Department of Psychology, University of Texas at Austin, University Station A8000, Austin, TX 78712-0187, USA.
Psychol Methods. 2011 Sep;16(3):298-318. doi: 10.1037/a0023349.
Experiments allow researchers to randomly vary the key manipulation, the instruments of measurement, and the sequences of the measurements and manipulations across participants. To date, however, the advantages of randomized experiments to manipulate both the aspects of interest and the aspects that threaten internal validity have been primarily used to make inferences about the average causal effect of the experimental manipulation. This article introduces a general framework for analyzing experimental data to make inferences about individual differences in causal effects. Approaches to analyzing the data produced by a number of classical designs and 2 more novel designs are discussed. Simulations highlight the strengths and weaknesses of the data produced by each design with respect to internal validity. Results indicate that, although the data produced by standard designs can be used to produce accurate estimates of average causal effects of experimental manipulations, more elaborate designs are often necessary for accurate inferences with respect to individual differences in causal effects. The methods described here can be diversely applied by researchers interested in determining the extent to which individuals respond differentially to an experimental manipulation or treatment and how differential responsiveness relates to individual participant characteristics.

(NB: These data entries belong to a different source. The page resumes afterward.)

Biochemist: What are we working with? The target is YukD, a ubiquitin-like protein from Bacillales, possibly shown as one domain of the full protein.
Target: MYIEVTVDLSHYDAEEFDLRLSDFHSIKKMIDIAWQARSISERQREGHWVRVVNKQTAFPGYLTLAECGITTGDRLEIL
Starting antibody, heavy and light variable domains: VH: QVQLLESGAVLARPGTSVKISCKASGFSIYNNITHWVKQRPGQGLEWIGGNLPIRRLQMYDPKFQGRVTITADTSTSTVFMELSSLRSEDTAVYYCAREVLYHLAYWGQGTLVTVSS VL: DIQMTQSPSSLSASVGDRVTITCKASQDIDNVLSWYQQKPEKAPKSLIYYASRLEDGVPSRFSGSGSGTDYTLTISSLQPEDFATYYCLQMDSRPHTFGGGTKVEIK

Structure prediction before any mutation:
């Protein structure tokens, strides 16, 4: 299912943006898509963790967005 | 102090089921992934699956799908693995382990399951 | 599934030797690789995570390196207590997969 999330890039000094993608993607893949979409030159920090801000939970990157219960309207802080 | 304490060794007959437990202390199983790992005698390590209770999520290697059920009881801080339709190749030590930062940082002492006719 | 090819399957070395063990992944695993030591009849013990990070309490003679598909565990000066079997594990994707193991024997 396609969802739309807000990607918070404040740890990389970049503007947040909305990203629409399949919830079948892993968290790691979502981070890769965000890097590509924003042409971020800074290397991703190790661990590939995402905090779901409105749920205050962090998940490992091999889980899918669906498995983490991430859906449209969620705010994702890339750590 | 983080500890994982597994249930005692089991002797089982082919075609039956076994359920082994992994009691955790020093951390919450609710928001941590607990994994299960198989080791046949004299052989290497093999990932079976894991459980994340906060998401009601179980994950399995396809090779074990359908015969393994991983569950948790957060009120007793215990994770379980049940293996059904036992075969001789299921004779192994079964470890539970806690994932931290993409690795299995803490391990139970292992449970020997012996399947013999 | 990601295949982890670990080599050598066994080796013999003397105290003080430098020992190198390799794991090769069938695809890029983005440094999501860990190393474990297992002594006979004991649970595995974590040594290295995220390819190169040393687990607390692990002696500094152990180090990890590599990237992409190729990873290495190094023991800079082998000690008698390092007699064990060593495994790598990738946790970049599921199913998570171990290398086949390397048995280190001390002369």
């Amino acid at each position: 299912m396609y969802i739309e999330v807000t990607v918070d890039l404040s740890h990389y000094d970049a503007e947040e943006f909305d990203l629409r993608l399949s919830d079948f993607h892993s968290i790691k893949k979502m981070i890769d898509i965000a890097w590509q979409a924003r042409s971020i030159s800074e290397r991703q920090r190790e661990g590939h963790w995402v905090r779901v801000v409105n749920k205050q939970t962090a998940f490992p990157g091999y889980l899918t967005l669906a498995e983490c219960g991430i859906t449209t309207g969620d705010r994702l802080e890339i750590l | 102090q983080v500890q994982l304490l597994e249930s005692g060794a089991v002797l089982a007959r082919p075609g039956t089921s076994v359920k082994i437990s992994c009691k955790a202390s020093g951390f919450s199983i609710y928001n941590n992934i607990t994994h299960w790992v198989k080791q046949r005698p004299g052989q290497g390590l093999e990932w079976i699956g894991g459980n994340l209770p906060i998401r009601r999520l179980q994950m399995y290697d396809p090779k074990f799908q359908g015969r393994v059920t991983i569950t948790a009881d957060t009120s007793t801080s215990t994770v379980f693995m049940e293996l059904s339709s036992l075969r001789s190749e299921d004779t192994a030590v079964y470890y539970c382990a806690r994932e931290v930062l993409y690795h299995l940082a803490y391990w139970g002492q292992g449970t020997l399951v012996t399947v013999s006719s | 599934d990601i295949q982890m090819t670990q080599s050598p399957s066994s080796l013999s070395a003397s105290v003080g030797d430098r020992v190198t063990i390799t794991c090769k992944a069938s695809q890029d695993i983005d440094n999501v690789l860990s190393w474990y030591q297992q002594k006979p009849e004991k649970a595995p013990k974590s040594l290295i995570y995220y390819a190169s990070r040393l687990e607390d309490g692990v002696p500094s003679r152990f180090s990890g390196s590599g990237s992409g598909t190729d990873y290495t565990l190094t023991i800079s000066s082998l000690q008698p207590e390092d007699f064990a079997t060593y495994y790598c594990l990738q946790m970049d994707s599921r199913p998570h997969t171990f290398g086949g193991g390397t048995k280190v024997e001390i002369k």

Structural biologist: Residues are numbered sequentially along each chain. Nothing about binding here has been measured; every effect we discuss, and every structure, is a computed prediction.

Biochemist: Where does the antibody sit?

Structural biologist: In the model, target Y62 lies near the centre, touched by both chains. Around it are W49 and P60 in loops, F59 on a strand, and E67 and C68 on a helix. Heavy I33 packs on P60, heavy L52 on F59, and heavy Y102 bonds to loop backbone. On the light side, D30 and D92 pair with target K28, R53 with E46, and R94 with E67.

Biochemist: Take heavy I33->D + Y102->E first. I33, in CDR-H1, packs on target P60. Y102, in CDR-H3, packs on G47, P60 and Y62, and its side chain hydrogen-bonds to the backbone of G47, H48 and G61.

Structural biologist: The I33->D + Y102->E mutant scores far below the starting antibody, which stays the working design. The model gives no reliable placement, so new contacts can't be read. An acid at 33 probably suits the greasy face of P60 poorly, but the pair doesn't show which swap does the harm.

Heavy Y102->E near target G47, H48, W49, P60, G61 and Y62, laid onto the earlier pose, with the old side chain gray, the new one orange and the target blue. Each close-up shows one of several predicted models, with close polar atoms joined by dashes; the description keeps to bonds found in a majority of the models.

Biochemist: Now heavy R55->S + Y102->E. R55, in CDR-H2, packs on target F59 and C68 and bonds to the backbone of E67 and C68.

实验允许研究人员在参与者之间随机改变关键操作、测量工具以及测量和操作的顺序。然而,迄今为止,随机实验在操纵感兴趣的方面和威胁内部有效性的方面的优势,主要用于对实验操作的平均因果效应进行推断。本文介绍了一个分析实验数据的通用框架,以对因果效应的个体差异进行推断。讨论了几种经典设计和 2 种更新颖设计产生的数据的分析方法。模拟结果突出了每种设计产生的数据在内部有效性方面的优缺点。结果表明,尽管标准设计产生的数据可用于对实验操作的平均因果效应进行准确估计,但对于因果效应的个体差异的准确推断,通常需要更复杂的设计。有兴趣确定个体对实验操作或处理的反应差异程度以及差异反应与个体参与者特征的关系的研究人员,可以灵活应用这里描述的方法。